Dieser Ausgleich wirkt sich nach dem Gesetz auch auf den Pflichtteil der Schwester aus: Rechnerisch wird so getan, als hätte gesetzliche Erbfolge stattgefunden, und von diesem gedachten Erbteil wird der Ausgleich für Pflege und Sanierung zunächst Ihrer Frau zugerechnet, erst der verbleibende Rest bildet die Grundlage für die Berechnung des Pflichtteils der Schwester. Der volle, gestiegene Hauswert bleibt also Grundlage für die Berechnung des Pflichtteils, doch der Anteil, der rechnerisch auf die Schwester entfällt, fällt kleiner aus – und damit auch ihr Pflichtteil.

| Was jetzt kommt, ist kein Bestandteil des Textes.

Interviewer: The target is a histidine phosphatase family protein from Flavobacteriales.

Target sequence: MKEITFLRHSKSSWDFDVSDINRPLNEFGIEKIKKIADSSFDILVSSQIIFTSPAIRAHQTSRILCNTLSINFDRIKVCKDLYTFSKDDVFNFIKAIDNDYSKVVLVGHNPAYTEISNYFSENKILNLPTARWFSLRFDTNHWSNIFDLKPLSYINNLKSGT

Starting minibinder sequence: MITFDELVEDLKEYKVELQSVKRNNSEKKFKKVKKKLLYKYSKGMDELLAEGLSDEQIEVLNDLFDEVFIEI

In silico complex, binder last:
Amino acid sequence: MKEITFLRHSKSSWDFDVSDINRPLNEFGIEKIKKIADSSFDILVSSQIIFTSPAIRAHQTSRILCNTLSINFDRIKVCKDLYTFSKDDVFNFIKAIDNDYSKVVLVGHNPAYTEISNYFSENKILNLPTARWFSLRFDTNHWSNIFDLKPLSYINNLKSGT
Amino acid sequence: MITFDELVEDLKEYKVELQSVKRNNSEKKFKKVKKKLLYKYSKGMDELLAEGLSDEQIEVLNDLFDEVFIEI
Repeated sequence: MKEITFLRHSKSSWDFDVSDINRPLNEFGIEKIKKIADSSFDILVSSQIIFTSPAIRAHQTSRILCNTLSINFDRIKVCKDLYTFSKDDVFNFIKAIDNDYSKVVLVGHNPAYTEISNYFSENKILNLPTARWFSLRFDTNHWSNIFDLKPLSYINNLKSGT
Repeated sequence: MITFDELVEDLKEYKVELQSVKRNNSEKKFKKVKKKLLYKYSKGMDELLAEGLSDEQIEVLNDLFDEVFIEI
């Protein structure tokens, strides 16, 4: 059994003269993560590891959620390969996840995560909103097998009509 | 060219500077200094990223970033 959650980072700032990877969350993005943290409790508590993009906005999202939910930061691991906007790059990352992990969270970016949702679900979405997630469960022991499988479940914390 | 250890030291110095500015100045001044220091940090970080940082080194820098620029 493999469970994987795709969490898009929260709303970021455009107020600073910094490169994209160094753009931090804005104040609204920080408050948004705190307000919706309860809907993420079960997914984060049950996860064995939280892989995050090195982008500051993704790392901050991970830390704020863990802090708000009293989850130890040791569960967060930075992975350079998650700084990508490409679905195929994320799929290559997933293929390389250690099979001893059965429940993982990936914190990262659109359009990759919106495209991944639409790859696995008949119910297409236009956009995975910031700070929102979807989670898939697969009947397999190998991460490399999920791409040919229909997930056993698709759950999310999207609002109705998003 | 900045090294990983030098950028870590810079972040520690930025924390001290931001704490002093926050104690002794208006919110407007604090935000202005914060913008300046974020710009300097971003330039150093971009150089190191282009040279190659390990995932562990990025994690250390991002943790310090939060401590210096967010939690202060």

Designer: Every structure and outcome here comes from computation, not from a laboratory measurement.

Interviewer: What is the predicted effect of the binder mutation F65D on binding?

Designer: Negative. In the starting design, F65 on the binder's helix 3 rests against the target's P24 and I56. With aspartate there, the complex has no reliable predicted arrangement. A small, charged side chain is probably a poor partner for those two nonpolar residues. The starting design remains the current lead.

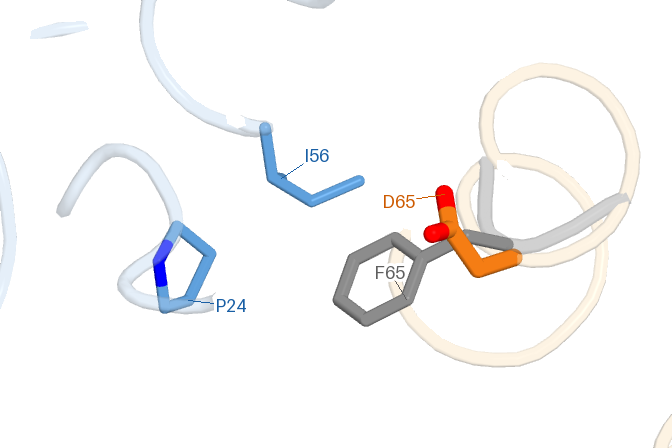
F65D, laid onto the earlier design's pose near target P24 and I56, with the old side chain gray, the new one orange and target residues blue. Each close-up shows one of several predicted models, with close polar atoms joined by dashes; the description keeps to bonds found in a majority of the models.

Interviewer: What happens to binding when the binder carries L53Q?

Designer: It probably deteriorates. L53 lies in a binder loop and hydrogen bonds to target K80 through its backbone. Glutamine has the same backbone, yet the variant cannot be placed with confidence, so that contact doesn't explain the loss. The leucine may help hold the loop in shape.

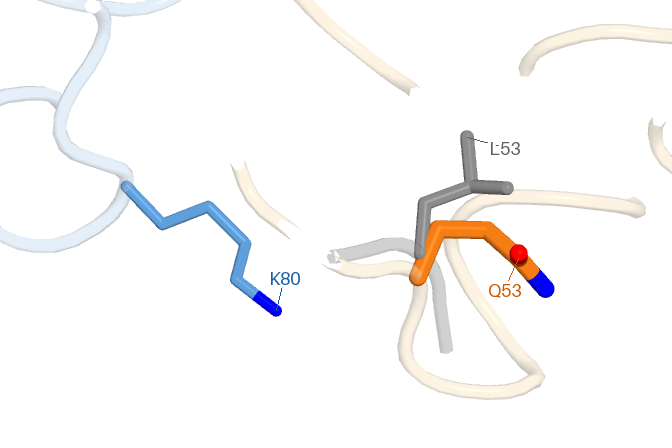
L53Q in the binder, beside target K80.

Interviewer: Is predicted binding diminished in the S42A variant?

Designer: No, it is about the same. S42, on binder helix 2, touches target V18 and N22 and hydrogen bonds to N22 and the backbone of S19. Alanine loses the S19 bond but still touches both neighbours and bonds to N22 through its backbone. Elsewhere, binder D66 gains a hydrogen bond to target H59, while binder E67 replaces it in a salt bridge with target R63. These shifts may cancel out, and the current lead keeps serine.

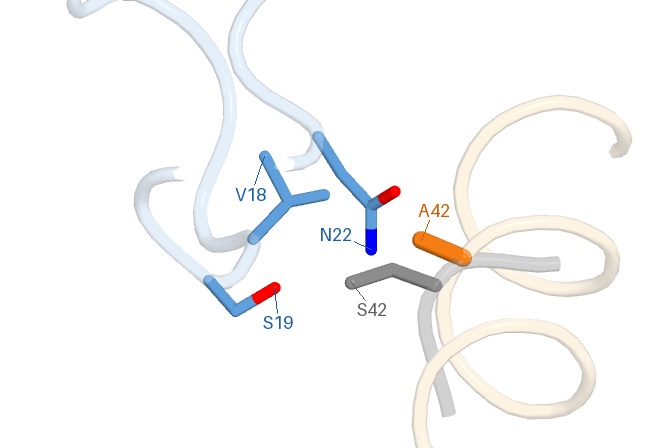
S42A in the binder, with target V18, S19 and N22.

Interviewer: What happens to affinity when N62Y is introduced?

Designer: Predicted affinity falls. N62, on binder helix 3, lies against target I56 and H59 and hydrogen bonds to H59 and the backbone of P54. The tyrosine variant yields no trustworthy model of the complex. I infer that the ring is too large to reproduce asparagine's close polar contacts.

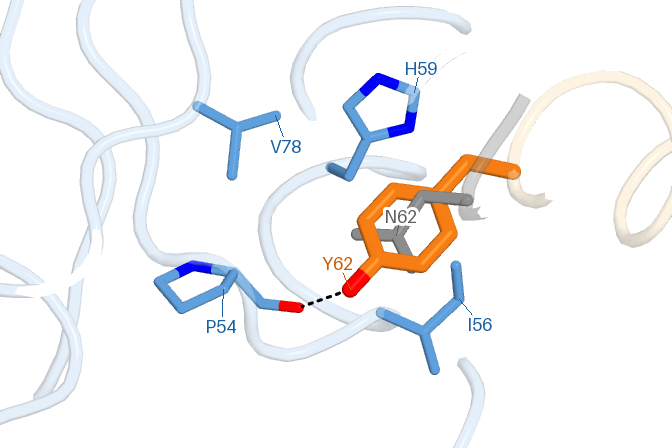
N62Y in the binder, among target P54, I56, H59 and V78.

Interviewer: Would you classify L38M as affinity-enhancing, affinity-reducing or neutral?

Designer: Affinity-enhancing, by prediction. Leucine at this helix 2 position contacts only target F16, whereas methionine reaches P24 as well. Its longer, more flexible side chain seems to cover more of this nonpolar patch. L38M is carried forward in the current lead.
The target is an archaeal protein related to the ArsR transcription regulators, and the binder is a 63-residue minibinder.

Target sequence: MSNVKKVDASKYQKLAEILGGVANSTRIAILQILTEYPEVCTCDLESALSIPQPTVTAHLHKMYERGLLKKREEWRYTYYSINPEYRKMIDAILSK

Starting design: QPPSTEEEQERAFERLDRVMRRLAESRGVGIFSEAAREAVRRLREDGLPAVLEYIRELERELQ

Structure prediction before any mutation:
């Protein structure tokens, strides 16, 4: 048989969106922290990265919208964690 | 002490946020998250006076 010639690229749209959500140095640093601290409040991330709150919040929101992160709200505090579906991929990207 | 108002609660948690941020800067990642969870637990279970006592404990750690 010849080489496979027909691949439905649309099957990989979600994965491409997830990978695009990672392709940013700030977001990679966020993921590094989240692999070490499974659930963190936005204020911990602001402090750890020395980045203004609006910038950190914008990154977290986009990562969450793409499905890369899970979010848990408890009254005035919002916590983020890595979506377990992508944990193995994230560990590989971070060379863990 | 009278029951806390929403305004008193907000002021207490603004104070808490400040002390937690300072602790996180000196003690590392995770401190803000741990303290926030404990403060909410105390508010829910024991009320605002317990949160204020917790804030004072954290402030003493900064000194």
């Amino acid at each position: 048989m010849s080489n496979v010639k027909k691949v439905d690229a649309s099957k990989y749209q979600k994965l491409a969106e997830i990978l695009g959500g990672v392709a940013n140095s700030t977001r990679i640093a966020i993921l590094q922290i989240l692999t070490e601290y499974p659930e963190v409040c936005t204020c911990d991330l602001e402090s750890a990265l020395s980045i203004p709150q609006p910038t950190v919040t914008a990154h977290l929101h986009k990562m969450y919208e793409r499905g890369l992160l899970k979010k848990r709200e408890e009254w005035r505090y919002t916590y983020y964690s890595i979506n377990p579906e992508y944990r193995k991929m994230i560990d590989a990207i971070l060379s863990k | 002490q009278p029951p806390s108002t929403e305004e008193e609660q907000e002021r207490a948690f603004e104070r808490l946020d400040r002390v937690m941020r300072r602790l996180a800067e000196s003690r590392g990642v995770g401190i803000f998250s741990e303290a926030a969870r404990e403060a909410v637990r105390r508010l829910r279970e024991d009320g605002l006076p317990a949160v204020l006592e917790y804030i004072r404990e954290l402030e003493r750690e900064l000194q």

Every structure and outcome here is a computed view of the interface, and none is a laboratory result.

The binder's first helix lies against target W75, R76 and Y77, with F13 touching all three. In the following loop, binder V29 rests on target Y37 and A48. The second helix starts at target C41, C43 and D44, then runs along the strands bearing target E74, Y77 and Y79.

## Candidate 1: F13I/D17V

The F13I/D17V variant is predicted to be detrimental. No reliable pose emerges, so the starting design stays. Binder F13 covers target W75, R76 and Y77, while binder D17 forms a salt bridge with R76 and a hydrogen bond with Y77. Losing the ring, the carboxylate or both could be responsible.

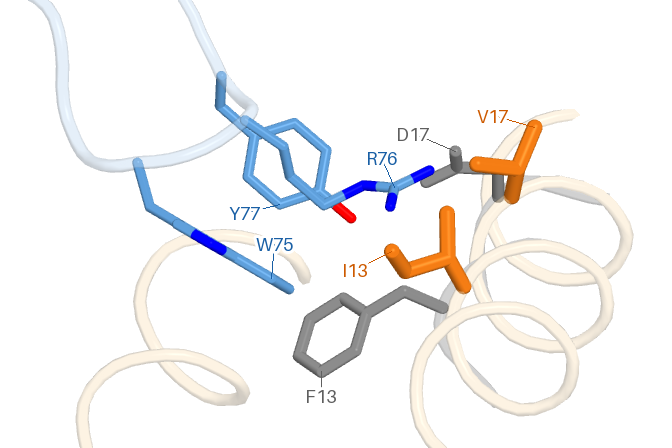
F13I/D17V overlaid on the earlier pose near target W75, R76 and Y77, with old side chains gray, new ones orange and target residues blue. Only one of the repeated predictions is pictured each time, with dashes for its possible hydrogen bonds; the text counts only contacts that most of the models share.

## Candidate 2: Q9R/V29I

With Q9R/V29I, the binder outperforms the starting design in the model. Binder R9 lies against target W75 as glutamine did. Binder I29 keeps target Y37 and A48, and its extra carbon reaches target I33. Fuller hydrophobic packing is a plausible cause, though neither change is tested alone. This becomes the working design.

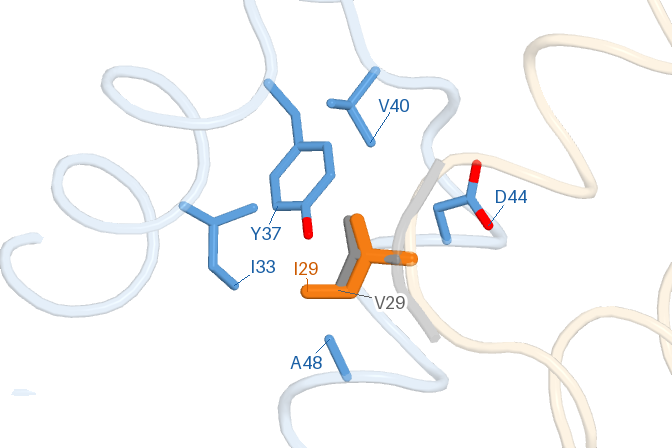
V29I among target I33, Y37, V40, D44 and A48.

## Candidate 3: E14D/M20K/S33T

Leider ist es richtig, dass Sie als Schwiegersohn keinen eigenen Ausgleichsanspruch für Ihre Pflegeleistungen geltend machen können: Der Anspruch nach § 2057a BGB steht nur Kindern und Enkeln des Erblassers zu, nicht Schwiegerkindern. Für den Wert des Hauses gilt zudem: Maßgeblich für den Pflichtteil ist der Verkehrswert zum Todestag, so wie das Haus tatsächlich dasteht, Renovierung inklusive. Dass die Wertsteigerung von der Familie selbst erarbeitet wurde, senkt diesen Wert für sich genommen nicht.
Ihr eigener Einsatz sowie der der Enkel gehen dennoch nicht verloren: Denn die Mithilfe von Ehepartner und Enkeln kann dem pflegenden bzw. sanierenden Kind – hier Ihre Ehefrau – unter Umständen zugerechnet werden, insbesondere wenn diese die Pflege und die Arbeiten organisiert und veranlasst hat. Die Leistung der ganzen Familie kann dann gegebenenfalls wirtschaftlich als die Ihrer Frau angesehen und gegenüber dem Pflichtteil der Schwester berücksichtigt werden.